A Teradata Certified Master is here to help.

Seems like hardly a workday goes by that I don't bump up against one thought-provoking technical inquiry or another. Because good technical tips deserve to be recycled, I'd like pass on a few interesting Q & As.

Teradata Dynamic Query Manager and full table scans
Q. When I specify 'No Full Table Scans Allowed' under a Teradata Dynamic Query Manager (TDQM) Query Resource rule, TDQM rejects queries that performed a row hash match scan involving that table. Am I doing something wrong or is TDQM functioning correctly?
A. There may be situations where restrictions on table scans are enforced by TDQM beyond just the obvious full-table scans. Teradata can, for example, interpret joins and row hash match scans as requiring all rows to be read and, therefore, fall under the TDQM full-table scan restriction umbrella.

However, spool files are not considered against full-table scan restrictions. If the tables are spooled first, a row hash match scan of two spool files will not trigger query rejection. Further, retrieving rows from a base table with a partitioned primary index in the cases where partition elimination is taking place will not be interpreted as a table scan by TDQM, nor will such a query be a candidate for rejection on that basis alone.

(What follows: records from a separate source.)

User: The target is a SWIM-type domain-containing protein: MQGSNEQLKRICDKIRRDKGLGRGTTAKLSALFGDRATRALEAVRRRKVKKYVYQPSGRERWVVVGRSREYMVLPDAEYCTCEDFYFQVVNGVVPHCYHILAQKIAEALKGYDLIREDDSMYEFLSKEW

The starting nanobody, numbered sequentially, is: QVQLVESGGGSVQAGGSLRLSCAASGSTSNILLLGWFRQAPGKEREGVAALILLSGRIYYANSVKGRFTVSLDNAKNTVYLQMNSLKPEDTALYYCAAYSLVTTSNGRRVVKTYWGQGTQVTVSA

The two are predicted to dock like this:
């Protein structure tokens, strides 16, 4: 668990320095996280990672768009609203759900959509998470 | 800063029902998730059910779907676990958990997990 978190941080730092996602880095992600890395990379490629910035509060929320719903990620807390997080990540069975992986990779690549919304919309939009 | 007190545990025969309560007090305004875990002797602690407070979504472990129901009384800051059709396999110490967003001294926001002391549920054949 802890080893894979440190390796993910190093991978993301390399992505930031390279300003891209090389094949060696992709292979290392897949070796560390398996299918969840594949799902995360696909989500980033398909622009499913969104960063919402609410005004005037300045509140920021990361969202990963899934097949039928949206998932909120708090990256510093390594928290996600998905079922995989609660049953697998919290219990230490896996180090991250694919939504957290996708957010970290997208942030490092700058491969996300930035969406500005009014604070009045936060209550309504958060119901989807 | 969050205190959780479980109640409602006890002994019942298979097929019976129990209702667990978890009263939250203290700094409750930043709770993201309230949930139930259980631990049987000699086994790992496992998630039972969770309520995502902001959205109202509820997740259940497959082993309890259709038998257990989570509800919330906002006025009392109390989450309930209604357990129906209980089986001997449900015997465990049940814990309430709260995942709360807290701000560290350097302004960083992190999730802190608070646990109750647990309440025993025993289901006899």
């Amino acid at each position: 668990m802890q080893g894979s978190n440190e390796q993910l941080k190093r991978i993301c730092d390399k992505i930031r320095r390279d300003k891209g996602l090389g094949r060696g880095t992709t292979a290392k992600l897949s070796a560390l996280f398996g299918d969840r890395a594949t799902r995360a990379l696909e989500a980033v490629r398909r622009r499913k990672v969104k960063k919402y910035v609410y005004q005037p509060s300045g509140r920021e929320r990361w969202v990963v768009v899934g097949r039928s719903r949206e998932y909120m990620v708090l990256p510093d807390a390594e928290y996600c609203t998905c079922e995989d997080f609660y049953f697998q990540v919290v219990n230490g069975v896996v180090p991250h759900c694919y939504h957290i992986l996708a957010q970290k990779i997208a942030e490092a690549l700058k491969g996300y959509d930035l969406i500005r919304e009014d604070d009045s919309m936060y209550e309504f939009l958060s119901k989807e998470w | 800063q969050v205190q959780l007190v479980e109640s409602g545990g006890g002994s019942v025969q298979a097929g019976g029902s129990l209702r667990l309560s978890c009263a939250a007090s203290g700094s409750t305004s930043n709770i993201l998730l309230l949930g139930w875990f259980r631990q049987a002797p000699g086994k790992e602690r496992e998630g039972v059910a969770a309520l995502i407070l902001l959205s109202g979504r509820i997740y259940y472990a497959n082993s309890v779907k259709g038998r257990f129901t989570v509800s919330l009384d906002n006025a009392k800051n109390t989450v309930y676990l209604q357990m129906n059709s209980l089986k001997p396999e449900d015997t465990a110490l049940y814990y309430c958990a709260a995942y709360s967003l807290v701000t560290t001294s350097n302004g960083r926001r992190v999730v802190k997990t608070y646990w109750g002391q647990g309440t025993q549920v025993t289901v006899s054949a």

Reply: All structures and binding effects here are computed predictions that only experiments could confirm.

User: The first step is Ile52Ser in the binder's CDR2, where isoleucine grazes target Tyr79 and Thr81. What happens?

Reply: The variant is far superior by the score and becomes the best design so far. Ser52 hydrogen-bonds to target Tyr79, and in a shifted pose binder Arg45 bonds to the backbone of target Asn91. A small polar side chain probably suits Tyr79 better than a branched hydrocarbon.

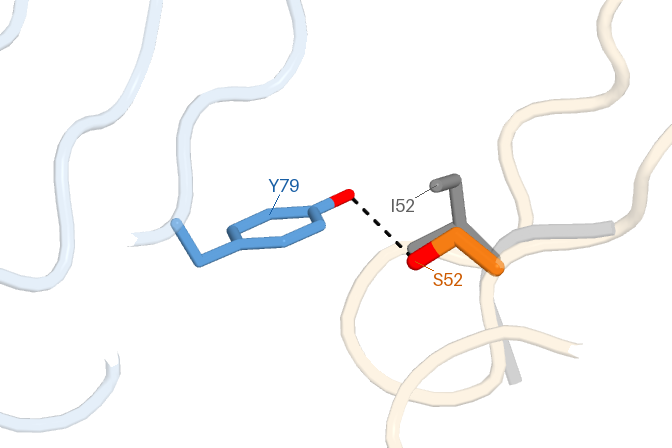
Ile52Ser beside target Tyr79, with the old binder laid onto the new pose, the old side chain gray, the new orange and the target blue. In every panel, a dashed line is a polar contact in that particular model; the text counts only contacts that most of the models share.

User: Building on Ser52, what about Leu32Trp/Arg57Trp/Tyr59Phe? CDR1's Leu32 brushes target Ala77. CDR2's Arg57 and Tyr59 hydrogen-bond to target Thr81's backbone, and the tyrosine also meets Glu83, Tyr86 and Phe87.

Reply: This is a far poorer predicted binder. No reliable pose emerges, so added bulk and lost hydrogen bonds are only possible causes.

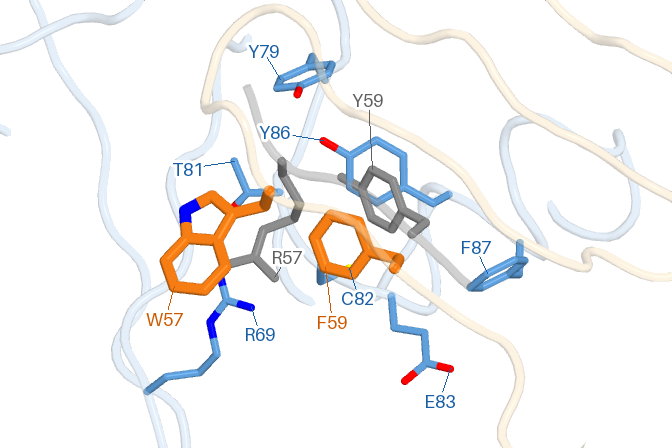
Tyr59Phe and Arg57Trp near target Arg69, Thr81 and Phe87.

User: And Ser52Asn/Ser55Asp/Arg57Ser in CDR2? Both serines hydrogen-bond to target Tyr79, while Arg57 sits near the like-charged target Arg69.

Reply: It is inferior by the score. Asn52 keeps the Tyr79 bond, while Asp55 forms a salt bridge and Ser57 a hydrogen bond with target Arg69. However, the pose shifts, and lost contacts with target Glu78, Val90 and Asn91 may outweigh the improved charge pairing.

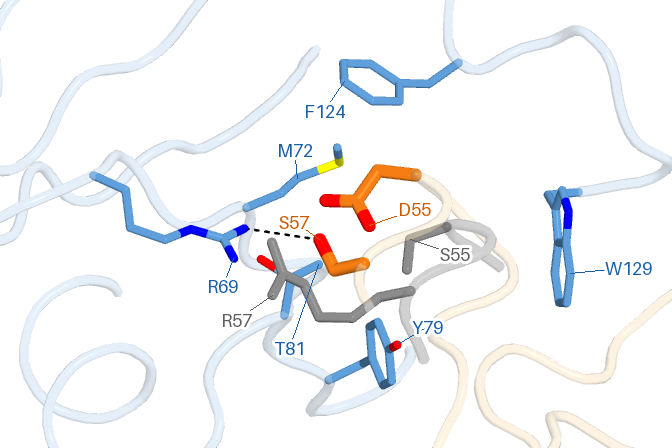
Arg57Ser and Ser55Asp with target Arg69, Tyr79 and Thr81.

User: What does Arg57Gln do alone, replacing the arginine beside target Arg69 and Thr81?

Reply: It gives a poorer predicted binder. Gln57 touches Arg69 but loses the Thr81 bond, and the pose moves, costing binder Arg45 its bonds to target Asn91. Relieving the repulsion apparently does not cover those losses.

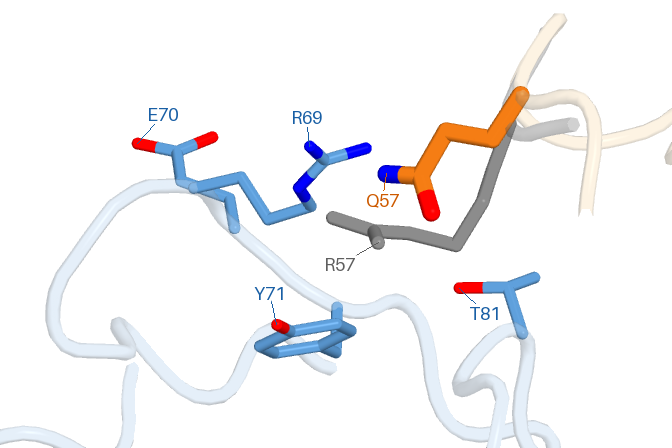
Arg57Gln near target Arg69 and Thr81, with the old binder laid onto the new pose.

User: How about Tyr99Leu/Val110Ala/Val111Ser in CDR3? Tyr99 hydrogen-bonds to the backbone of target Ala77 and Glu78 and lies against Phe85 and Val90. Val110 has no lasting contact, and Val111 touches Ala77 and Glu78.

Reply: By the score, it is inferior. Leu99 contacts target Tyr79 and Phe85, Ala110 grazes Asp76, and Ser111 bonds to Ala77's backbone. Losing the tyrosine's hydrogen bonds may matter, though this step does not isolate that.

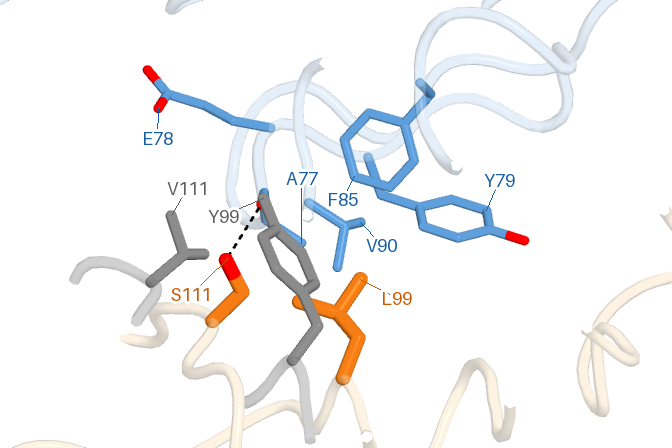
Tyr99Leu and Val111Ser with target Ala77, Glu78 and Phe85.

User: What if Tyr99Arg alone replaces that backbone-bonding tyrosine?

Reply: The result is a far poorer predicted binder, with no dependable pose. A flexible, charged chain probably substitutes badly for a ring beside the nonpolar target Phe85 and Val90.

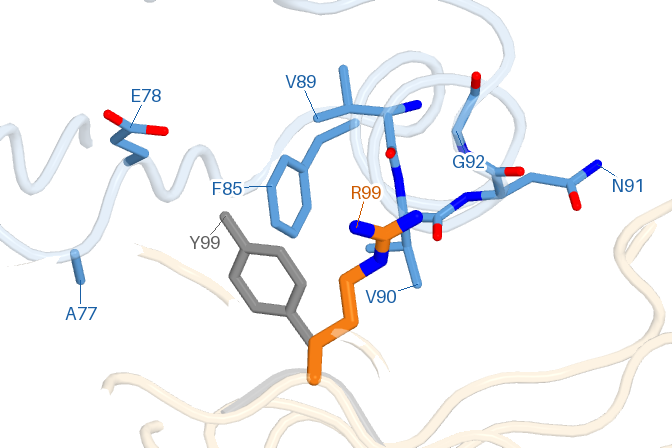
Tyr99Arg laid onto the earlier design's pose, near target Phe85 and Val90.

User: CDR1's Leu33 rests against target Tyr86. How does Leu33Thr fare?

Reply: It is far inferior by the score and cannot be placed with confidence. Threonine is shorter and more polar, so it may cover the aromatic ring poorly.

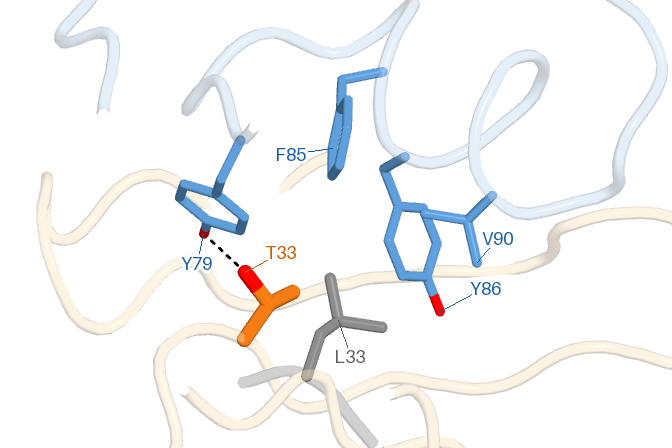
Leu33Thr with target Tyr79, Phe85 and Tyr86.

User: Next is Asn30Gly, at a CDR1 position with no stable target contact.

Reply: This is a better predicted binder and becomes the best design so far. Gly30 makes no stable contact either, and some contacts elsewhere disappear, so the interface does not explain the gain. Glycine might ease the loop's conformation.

PPI and synchronized table scans
Q. I have an Explain that shows a retrieve step against a partitioned primary index (PPI) with only a single partition accessed. The step says that this PPI table is eligible for synchronized scanning.What is the advantage of sync scan if similar queries are accessing different partitions of the same PPI table?
A. The PPI table is eligible for sync scan from the optimizer's point of view, which is why you are seeing that text in the Explain. But the AMP (specifically, the file system) will not initiate a sync scan if partition elimination has been selected for the step.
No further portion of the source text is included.